(Directions) Omitting all images, set down every line below exactly as it appears.

(Dataset records)
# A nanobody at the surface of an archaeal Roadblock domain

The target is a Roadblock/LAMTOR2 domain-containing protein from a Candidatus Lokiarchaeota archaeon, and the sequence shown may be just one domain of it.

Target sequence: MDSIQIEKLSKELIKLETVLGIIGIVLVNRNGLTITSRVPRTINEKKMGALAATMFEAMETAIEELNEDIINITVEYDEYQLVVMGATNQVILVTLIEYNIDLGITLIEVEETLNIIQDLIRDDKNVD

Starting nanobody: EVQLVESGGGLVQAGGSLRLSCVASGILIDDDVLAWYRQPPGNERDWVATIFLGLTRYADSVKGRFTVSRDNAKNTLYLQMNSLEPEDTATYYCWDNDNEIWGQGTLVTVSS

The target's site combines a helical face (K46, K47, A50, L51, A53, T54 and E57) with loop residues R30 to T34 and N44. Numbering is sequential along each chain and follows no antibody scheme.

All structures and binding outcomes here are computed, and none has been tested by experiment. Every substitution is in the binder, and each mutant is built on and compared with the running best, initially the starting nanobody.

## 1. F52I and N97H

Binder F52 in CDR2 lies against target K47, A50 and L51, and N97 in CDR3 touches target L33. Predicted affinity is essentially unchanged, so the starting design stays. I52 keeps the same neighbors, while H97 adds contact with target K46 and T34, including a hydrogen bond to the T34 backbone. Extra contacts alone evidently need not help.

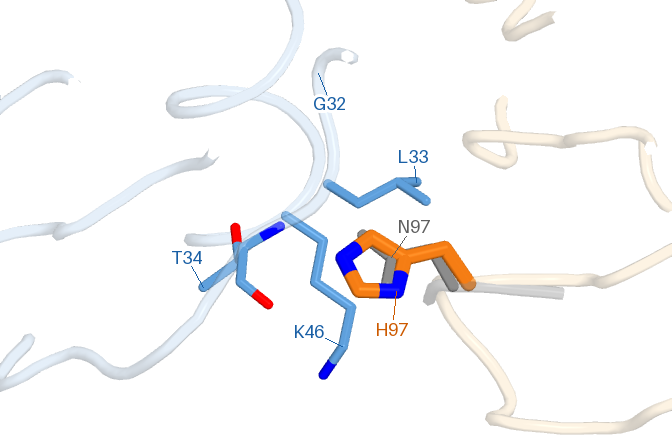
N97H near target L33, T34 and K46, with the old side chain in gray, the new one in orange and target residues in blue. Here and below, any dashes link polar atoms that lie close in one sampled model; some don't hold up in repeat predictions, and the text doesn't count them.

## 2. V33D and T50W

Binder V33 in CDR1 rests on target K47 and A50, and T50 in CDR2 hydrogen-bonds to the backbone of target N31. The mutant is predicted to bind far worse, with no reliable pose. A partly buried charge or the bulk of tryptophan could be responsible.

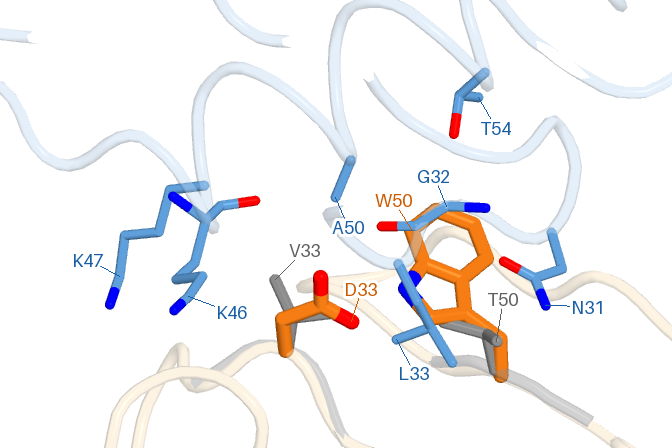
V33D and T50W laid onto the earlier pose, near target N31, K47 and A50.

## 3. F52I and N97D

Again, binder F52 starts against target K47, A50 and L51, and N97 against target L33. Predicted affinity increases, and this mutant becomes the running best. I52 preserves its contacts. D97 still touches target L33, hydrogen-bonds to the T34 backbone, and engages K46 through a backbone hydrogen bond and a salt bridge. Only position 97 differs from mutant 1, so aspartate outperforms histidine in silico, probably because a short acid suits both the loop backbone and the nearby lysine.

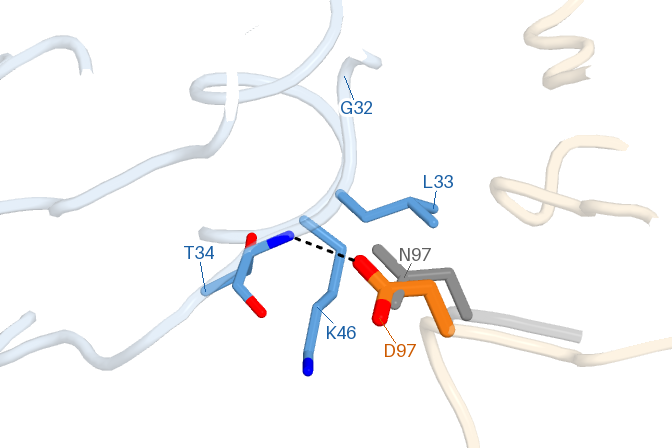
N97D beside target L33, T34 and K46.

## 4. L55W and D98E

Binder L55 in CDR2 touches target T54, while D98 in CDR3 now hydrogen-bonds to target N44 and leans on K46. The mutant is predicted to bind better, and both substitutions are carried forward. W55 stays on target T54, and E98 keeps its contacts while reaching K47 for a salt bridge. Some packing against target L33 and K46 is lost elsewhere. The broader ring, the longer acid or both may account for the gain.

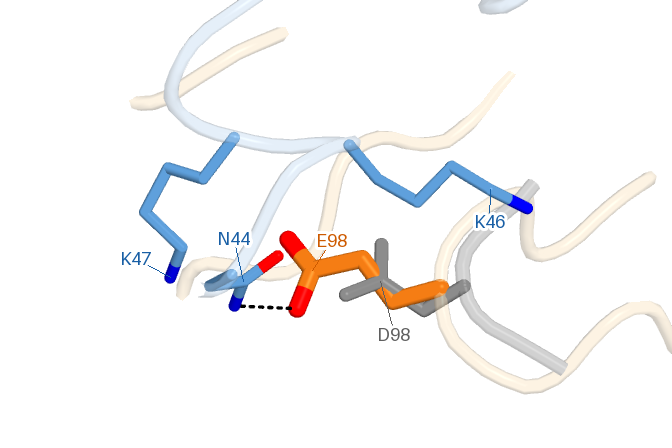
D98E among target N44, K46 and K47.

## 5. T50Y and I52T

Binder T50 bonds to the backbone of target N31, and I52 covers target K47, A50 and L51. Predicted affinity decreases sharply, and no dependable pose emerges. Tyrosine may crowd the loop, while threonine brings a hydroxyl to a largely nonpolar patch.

(Solution)
# A nanobody at the surface of an archaeal Roadblock domain

The target is a Roadblock/LAMTOR2 domain-containing protein from a Candidatus Lokiarchaeota archaeon, and the sequence shown may be just one domain of it.

Target sequence: MDSIQIEKLSKELIKLETVLGIIGIVLVNRNGLTITSRVPRTINEKKMGALAATMFEAMETAIEELNEDIINITVEYDEYQLVVMGATNQVILVTLIEYNIDLGITLIEVEETLNIIQDLIRDDKNVD

Starting nanobody: EVQLVESGGGLVQAGGSLRLSCVASGILIDDDVLAWYRQPPGNERDWVATIFLGLTRYADSVKGRFTVSRDNAKNTLYLQMNSLEPEDTATYYCWDNDNEIWGQGTLVTVSS

The target's site combines a helical face (K46, K47, A50, L51, A53, T54 and E57) with loop residues R30 to T34 and N44. Numbering is sequential along each chain and follows no antibody scheme.

All structures and binding outcomes here are computed, and none has been tested by experiment. Every substitution is in the binder, and each mutant is built on and compared with the running best, initially the starting nanobody.

## 1. F52I and N97H

Binder F52 in CDR2 lies against target K47, A50 and L51, and N97 in CDR3 touches target L33. Predicted affinity is essentially unchanged, so the starting design stays. I52 keeps the same neighbors, while H97 adds contact with target K46 and T34, including a hydrogen bond to the T34 backbone. Extra contacts alone evidently need not help.

N97H near target L33, T34 and K46, with the old side chain in gray, the new one in orange and target residues in blue. Here and below, any dashes link polar atoms that lie close in one sampled model; some don't hold up in repeat predictions, and the text doesn't count them.

## 2. V33D and T50W

Binder V33 in CDR1 rests on target K47 and A50, and T50 in CDR2 hydrogen-bonds to the backbone of target N31. The mutant is predicted to bind far worse, with no reliable pose. A partly buried charge or the bulk of tryptophan could be responsible.

V33D and T50W laid onto the earlier pose, near target N31, K47 and A50.

## 3. F52I and N97D

Again, binder F52 starts against target K47, A50 and L51, and N97 against target L33. Predicted affinity increases, and this mutant becomes the running best. I52 preserves its contacts. D97 still touches target L33, hydrogen-bonds to the T34 backbone, and engages K46 through a backbone hydrogen bond and a salt bridge. Only position 97 differs from mutant 1, so aspartate outperforms histidine in silico, probably because a short acid suits both the loop backbone and the nearby lysine.

N97D beside target L33, T34 and K46.

## 4. L55W and D98E

Binder L55 in CDR2 touches target T54, while D98 in CDR3 now hydrogen-bonds to target N44 and leans on K46. The mutant is predicted to bind better, and both substitutions are carried forward. W55 stays on target T54, and E98 keeps its contacts while reaching K47 for a salt bridge. Some packing against target L33 and K46 is lost elsewhere. The broader ring, the longer acid or both may account for the gain.

D98E among target N44, K46 and K47.

## 5. T50Y and I52T

Binder T50 bonds to the backbone of target N31, and I52 covers target K47, A50 and L51. Predicted affinity decreases sharply, and no dependable pose emerges. Tyrosine may crowd the loop, while threonine brings a hydroxyl to a largely nonpolar patch.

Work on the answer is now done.